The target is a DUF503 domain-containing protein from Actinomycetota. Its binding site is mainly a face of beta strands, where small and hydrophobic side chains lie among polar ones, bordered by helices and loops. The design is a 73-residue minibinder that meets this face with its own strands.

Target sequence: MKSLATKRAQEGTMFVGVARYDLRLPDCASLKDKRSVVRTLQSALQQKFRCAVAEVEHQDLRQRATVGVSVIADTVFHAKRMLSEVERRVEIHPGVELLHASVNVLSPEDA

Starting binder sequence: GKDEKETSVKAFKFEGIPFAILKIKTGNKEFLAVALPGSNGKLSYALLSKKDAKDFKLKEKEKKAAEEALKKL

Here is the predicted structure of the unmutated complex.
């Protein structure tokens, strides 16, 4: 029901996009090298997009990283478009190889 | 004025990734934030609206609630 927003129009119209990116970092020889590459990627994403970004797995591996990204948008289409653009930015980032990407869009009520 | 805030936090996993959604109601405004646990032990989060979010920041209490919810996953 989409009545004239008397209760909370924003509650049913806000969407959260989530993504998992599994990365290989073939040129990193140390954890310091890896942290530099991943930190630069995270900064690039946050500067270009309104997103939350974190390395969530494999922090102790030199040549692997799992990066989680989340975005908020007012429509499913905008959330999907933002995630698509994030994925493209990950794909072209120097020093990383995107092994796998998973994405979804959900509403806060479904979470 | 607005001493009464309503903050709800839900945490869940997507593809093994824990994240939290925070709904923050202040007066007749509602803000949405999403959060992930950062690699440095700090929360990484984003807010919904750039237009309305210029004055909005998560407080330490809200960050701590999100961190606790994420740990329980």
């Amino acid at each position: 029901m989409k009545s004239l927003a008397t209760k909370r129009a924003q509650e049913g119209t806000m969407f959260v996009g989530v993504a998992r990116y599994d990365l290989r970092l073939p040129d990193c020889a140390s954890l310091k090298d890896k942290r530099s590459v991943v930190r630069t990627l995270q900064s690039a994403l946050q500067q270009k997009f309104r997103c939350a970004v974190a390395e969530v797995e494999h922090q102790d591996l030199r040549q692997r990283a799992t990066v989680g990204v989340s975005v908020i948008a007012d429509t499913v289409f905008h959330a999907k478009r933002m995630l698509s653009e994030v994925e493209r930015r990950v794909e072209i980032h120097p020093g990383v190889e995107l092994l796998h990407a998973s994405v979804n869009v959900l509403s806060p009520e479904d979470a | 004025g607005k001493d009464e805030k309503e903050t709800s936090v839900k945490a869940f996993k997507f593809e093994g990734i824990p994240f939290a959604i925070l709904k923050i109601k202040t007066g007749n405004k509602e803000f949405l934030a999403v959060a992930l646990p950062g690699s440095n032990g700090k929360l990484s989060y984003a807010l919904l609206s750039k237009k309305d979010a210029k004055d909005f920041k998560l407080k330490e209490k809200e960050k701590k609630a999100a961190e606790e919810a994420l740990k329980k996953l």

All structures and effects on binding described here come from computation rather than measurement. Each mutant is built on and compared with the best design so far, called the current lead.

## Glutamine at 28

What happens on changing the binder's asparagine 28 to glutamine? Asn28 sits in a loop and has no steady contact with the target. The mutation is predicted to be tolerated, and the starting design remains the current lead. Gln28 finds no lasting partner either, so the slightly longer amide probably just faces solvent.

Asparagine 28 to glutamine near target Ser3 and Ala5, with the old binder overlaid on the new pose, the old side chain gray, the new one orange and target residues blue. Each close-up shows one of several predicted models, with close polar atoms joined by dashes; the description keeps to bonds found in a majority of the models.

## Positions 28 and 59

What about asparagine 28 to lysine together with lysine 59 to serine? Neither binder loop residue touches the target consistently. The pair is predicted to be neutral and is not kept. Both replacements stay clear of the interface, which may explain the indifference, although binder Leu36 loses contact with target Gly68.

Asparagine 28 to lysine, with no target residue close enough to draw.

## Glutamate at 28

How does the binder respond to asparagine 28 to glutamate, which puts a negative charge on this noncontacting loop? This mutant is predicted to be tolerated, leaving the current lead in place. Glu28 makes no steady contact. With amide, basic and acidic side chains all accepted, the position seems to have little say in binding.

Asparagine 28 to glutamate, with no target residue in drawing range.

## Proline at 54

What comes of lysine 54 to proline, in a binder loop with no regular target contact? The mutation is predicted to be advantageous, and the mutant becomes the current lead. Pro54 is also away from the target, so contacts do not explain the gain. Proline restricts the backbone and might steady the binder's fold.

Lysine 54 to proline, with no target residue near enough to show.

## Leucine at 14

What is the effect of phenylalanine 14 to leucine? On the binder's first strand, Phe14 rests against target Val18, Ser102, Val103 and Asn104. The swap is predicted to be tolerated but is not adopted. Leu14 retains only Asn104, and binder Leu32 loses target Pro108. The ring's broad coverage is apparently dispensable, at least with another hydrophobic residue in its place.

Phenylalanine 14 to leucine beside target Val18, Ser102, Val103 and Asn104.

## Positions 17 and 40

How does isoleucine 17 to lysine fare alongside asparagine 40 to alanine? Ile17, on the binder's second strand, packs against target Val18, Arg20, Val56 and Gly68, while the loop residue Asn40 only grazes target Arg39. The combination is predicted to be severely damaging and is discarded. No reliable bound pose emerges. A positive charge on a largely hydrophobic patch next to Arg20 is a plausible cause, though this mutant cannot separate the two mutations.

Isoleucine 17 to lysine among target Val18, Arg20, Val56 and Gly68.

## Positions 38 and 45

==

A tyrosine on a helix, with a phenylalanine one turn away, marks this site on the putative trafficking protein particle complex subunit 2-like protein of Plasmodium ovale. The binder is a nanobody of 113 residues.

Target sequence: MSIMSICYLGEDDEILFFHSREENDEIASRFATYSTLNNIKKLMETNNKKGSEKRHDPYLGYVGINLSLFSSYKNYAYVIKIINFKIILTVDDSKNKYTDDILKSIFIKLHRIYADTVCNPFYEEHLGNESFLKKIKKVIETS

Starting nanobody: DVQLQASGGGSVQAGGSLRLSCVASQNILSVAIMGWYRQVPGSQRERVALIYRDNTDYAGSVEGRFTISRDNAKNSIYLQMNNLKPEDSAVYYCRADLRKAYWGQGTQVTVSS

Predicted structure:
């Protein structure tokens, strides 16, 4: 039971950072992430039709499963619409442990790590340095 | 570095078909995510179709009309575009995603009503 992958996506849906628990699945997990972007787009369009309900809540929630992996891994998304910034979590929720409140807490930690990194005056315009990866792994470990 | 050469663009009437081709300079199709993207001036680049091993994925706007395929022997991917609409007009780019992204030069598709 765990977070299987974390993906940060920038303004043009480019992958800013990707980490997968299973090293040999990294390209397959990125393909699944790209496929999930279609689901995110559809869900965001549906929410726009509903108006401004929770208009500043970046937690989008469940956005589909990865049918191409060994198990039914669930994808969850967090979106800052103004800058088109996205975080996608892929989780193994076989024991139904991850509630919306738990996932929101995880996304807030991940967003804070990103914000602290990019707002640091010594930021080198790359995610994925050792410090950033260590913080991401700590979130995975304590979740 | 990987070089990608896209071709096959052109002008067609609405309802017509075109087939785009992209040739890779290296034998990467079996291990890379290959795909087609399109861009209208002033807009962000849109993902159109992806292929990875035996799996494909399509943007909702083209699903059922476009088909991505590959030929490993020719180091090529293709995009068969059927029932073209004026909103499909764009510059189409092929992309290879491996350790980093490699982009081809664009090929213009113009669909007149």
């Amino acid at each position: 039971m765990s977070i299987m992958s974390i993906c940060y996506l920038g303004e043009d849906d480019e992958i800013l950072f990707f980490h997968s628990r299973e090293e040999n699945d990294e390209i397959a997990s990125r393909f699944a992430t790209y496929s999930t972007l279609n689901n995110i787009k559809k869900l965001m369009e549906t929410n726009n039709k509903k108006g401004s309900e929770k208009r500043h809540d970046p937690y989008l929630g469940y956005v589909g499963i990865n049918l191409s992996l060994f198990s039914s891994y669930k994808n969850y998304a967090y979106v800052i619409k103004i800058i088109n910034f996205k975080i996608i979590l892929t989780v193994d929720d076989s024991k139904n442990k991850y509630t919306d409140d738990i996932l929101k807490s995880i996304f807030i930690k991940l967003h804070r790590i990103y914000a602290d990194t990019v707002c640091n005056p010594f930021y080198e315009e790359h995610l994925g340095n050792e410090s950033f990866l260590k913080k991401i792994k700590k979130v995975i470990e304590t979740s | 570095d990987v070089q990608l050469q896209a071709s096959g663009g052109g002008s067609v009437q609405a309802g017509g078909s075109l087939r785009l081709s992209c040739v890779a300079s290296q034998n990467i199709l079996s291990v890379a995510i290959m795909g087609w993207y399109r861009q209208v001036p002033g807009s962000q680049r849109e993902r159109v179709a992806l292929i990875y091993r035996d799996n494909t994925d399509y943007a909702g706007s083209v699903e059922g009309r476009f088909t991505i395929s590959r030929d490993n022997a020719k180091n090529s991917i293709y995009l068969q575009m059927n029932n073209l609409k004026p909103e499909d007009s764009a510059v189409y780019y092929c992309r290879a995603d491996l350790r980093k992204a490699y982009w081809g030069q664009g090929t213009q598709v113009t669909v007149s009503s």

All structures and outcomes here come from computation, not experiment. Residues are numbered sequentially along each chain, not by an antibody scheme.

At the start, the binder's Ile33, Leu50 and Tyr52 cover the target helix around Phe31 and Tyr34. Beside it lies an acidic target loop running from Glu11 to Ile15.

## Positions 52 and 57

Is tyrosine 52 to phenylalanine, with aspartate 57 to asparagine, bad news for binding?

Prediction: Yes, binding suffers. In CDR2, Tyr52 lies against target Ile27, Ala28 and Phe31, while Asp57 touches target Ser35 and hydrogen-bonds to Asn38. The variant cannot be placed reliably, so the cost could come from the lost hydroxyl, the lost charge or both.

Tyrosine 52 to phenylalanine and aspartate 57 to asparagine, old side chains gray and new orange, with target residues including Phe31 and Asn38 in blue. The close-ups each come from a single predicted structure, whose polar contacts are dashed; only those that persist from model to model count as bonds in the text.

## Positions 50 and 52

==

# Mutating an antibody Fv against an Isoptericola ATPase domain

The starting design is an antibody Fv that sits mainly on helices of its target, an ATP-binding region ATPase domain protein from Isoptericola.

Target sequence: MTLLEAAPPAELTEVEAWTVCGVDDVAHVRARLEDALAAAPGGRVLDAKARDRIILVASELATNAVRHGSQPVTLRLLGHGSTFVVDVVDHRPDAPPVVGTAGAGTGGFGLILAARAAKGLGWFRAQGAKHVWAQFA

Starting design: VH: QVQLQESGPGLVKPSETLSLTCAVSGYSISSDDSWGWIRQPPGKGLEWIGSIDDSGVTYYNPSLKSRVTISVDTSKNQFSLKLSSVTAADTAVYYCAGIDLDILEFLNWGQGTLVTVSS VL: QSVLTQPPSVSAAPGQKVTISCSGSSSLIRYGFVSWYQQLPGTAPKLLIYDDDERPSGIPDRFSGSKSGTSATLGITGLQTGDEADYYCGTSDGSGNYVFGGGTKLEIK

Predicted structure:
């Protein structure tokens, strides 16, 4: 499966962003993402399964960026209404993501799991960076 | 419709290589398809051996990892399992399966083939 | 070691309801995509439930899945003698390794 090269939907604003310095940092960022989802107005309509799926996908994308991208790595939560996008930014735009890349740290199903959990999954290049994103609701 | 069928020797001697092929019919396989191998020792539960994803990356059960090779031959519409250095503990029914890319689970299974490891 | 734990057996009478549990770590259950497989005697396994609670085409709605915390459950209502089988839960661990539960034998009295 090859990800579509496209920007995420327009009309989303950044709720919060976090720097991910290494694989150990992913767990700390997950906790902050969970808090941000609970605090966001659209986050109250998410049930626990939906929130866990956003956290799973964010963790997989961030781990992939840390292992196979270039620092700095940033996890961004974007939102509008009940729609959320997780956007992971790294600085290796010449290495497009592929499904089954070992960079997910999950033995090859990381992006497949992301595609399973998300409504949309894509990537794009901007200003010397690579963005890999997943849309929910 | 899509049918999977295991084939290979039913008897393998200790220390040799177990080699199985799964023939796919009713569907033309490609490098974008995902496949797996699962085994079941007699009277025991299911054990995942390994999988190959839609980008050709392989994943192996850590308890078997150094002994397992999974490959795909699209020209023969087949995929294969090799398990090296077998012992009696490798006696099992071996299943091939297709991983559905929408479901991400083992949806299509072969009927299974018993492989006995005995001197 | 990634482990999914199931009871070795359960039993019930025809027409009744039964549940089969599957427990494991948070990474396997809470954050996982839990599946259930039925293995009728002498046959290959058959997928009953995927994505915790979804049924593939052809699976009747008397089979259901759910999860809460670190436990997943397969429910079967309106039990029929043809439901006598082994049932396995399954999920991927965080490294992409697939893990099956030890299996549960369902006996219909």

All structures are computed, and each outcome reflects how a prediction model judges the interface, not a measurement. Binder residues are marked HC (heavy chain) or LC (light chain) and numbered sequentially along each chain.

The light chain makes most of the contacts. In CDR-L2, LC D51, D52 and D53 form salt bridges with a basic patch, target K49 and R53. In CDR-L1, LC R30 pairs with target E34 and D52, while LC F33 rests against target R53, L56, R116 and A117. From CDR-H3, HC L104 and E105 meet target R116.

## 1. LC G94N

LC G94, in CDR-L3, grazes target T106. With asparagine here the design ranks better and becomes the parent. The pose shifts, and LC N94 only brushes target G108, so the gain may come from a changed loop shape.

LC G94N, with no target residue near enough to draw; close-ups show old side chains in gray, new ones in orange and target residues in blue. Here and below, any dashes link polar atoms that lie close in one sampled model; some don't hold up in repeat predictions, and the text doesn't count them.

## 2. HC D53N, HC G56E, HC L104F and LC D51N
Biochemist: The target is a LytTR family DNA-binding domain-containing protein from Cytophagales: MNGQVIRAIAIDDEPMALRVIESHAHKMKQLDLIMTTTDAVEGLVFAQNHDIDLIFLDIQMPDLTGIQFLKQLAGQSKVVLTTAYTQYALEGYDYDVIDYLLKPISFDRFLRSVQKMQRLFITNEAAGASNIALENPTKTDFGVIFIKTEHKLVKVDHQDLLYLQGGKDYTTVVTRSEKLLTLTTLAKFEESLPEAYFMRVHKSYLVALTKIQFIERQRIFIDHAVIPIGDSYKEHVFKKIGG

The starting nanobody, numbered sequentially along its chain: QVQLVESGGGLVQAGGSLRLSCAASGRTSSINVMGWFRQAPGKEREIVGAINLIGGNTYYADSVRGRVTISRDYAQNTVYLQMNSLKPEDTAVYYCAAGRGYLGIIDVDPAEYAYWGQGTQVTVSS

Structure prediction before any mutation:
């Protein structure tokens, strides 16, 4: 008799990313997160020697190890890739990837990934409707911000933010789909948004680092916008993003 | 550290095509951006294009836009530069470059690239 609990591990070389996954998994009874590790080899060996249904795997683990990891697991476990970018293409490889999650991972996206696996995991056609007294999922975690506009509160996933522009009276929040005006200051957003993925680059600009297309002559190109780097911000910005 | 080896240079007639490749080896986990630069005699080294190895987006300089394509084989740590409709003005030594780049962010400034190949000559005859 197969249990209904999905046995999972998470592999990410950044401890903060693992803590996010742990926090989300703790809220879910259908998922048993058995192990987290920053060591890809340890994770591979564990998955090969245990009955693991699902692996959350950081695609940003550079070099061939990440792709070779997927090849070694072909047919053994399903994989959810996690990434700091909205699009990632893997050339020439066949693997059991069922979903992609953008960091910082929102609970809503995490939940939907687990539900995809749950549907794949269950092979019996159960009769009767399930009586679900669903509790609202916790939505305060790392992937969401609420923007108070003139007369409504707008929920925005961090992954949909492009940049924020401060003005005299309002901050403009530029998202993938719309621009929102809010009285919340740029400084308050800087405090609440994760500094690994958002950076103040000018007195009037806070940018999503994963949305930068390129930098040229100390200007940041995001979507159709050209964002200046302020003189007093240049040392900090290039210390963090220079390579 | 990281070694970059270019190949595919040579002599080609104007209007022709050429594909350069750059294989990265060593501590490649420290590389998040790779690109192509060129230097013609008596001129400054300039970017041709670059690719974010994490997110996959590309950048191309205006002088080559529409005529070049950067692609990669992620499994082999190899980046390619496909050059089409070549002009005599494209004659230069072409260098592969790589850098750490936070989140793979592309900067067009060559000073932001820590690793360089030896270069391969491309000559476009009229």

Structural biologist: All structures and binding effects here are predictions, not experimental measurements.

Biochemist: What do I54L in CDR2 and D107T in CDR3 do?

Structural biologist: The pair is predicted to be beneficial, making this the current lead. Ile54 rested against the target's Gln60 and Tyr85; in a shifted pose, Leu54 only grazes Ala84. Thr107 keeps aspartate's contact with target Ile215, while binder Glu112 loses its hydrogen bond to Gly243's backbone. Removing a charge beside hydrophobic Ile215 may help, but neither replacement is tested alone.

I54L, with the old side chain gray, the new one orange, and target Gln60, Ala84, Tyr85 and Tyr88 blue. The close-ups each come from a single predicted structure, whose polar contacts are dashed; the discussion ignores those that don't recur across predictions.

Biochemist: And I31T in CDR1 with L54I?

- [ABOUT THIS EXERCISE]: Using the entries above, give again exactly the lines from the line holding "Here is the" through the line holding "16, 4: 029901996009090298997009990283478009190889". Include both end lines and nothing else.

- [RESULT OF THIS TASK]:
Here is the predicted structure of the unmutated complex.
């Protein structure tokens, strides 16, 4: 029901996009090298997009990283478009190889 | 004025990734934030609206609630 927003129009119209990116970092020889590459990627994403970004797995591996990204948008289409653009930015980032990407869009009520 | 805030936090996993959604109601405004646990032990989060979010920041209490919810996953 989409009545004239008397209760909370924003509650049913806000969407959260989530993504998992599994990365290989073939040129990193140390954890310091890896942290530099991943930190630069995270900064690039946050500067270009309104997103939350974190390395969530494999922090102790030199040549692997799992990066989680989340975005908020007012429509499913905008959330999907933002995630698509994030994925493209990950794909072209120097020093990383995107092994796998998973994405979804959900509403806060479904979470 | 607005001493009464309503903050709800839900945490869940997507593809093994824990994240939290925070709904923050202040007066007749509602803000949405999403959060992930950062690699440095700090929360990484984003807010919904750039237009309305210029004055909005998560407080330490809200960050701590999100961190606790994420740990329980």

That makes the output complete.